[RECORD EXTRACTS]
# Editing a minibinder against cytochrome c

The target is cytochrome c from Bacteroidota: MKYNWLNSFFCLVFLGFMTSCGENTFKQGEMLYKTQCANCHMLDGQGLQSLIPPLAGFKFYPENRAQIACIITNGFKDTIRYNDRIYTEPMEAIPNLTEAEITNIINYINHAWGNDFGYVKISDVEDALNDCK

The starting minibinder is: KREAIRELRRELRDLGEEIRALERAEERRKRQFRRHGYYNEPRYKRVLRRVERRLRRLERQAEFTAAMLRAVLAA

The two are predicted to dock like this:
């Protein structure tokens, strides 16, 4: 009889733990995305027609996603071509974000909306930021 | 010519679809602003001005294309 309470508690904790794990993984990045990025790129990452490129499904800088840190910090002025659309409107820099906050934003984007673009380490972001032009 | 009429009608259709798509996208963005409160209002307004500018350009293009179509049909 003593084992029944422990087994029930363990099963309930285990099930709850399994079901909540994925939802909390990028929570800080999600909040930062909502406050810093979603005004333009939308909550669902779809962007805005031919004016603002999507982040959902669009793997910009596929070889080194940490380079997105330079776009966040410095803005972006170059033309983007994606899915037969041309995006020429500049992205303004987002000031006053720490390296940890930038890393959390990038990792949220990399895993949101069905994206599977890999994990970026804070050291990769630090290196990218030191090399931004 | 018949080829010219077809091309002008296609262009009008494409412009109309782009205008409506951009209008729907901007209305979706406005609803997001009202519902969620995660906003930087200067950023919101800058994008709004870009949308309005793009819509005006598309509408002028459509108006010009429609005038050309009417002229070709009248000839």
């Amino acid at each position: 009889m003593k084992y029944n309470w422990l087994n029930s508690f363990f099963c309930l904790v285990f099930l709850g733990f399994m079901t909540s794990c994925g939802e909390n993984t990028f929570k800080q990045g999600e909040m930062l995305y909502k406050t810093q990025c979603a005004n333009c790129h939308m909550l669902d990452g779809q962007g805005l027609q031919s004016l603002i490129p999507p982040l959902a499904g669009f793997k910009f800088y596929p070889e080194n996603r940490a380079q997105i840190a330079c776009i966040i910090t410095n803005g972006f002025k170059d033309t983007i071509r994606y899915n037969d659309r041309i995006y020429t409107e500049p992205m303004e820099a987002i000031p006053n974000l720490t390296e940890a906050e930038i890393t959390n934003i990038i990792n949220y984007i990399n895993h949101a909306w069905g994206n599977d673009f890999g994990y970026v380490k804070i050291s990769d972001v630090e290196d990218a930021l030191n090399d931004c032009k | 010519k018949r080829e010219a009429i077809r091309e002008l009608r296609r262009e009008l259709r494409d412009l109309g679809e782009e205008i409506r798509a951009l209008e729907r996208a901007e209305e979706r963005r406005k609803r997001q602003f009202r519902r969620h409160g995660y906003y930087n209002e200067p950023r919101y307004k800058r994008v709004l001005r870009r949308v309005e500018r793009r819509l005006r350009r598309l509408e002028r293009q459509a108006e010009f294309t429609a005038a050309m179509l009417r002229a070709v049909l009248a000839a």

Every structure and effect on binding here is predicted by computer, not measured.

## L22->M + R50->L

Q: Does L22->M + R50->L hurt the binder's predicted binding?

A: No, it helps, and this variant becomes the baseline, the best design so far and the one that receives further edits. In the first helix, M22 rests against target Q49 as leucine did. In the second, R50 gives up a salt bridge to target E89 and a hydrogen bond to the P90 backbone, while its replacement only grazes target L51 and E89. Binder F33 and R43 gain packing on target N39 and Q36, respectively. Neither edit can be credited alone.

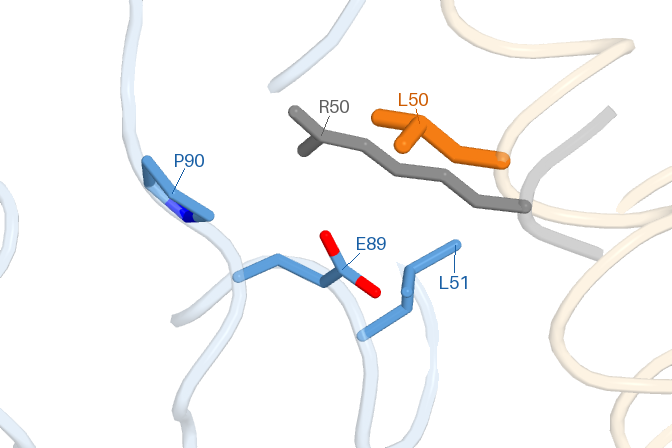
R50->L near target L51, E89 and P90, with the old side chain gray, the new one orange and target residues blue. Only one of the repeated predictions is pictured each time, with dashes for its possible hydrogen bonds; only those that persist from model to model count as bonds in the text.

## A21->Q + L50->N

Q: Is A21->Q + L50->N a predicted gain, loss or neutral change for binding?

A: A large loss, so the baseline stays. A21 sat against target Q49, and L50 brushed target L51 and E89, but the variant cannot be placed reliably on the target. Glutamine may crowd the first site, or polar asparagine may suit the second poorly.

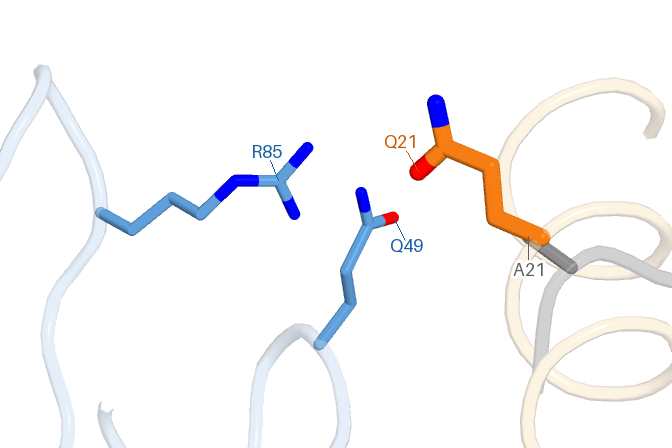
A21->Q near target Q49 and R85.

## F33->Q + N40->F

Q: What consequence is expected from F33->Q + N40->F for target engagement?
[/RECORD EXTRACTS]
## [GOAL OF THE EXERCISE]
Look through the entries above and quote exactly the lines from the line with "Every structure and" to the line with "Q: Does L22->M", counting both of those lines.

## [THE ANSWER]
Every structure and effect on binding here is predicted by computer, not measured.

## L22->M + R50->L

Q: Does L22->M + R50->L hurt the binder's predicted binding?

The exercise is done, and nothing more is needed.